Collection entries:
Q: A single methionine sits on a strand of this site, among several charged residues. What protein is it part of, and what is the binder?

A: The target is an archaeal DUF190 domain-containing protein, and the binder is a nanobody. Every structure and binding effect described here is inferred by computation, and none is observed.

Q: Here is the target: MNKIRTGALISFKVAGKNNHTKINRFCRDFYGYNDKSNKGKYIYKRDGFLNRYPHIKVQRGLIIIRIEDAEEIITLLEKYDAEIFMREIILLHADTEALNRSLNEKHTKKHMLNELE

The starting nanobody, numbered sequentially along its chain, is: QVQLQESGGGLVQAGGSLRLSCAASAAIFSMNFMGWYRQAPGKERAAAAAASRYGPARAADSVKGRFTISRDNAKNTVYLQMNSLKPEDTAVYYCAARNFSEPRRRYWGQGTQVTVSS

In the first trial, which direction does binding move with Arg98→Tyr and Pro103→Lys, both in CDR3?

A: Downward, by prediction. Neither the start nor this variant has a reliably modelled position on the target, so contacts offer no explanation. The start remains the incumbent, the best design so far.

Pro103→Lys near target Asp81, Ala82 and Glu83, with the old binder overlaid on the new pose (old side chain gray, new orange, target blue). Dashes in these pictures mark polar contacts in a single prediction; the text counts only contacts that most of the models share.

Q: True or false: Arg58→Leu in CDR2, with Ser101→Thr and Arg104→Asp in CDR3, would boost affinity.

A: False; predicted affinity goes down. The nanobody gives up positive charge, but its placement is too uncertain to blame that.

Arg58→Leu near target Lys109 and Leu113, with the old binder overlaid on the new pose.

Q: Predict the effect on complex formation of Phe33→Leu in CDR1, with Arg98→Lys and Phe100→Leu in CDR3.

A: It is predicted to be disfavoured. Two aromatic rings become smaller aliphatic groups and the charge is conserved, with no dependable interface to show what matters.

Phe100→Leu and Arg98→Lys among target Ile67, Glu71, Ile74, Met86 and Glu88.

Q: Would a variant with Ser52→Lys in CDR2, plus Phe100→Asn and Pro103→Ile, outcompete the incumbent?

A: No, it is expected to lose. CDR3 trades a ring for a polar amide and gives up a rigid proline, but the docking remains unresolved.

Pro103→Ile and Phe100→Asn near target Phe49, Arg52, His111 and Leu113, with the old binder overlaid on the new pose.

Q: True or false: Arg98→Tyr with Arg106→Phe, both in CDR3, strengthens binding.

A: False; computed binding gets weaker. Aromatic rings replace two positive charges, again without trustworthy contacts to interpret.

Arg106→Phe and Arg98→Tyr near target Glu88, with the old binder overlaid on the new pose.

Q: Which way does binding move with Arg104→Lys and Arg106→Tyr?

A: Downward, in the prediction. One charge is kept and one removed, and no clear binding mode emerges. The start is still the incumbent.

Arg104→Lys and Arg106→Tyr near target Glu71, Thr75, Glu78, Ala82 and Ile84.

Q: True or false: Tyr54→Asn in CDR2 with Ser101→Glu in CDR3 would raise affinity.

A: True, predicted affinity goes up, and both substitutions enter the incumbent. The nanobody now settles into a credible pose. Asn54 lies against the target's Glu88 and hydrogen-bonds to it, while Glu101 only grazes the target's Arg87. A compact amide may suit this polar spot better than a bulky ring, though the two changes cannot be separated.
--
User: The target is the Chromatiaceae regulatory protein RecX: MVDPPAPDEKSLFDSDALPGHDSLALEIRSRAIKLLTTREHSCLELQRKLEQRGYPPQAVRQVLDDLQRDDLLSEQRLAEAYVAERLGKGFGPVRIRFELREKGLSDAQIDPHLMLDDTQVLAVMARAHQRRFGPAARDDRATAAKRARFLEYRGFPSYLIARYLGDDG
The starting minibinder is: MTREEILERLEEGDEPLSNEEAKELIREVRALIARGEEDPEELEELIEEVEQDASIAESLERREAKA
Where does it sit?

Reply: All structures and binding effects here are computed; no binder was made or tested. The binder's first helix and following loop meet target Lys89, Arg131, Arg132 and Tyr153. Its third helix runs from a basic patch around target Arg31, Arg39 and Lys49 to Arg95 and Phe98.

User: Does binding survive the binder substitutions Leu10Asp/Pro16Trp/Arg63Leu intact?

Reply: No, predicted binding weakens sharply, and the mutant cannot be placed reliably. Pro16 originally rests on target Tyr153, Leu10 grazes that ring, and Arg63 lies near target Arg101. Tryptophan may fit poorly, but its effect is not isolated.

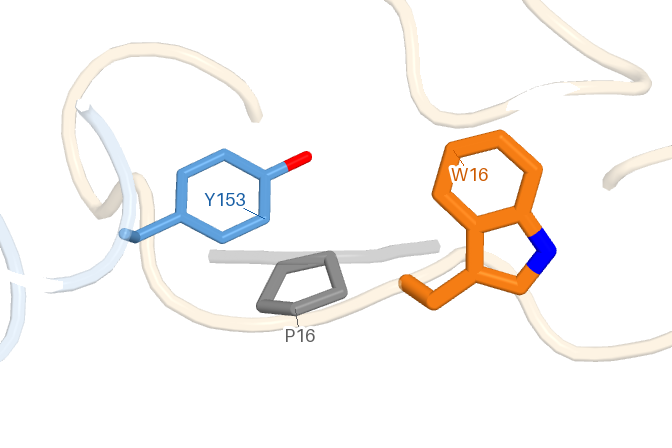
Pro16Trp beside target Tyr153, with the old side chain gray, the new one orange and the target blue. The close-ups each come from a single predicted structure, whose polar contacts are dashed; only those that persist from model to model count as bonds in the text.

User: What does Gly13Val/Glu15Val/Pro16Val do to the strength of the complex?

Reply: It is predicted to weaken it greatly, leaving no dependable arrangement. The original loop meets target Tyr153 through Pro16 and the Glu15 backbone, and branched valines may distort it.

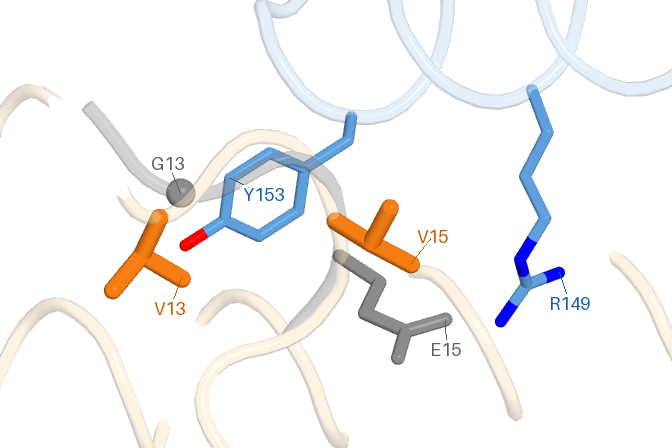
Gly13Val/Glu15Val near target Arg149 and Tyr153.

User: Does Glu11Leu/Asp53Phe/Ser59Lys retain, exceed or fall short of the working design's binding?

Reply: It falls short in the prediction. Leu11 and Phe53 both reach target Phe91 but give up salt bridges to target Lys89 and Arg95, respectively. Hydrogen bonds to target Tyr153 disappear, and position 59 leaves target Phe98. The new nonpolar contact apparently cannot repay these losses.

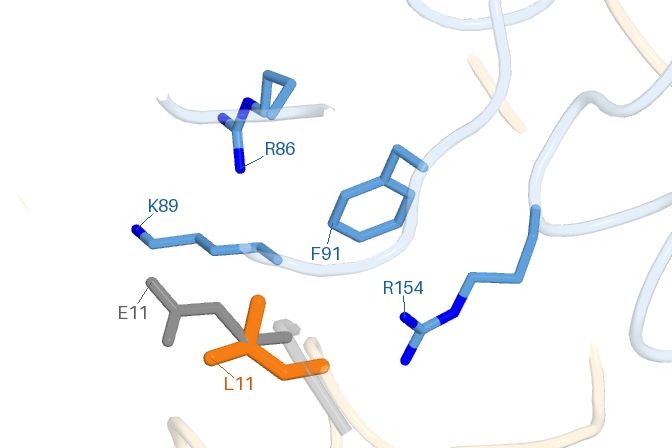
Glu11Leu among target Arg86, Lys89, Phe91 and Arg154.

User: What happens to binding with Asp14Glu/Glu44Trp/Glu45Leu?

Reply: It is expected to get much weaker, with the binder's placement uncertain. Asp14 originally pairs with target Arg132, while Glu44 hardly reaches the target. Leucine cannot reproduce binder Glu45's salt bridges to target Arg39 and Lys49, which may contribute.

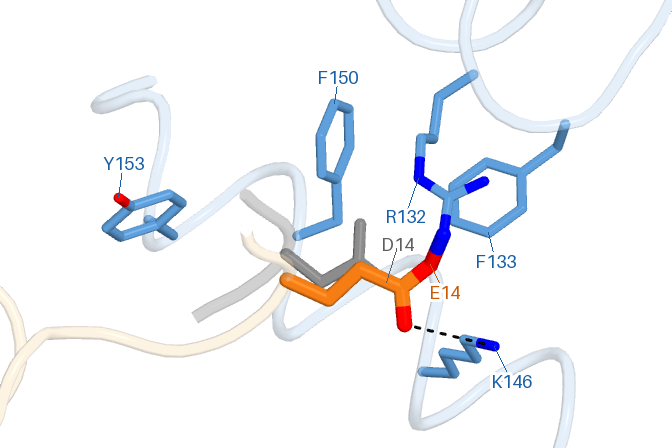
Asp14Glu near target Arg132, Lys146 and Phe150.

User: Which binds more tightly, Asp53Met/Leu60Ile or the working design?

▶ **Requirement**: For the word "positive", find all matching lines in the entries above and copy them out.

▶ **Answer to this problem**:
A: False; predicted affinity goes down. The nanobody gives up positive charge, but its placement is too uncertain to blame that.
A: False; computed binding gets weaker. Aromatic rings replace two positive charges, again without trustworthy contacts to interpret.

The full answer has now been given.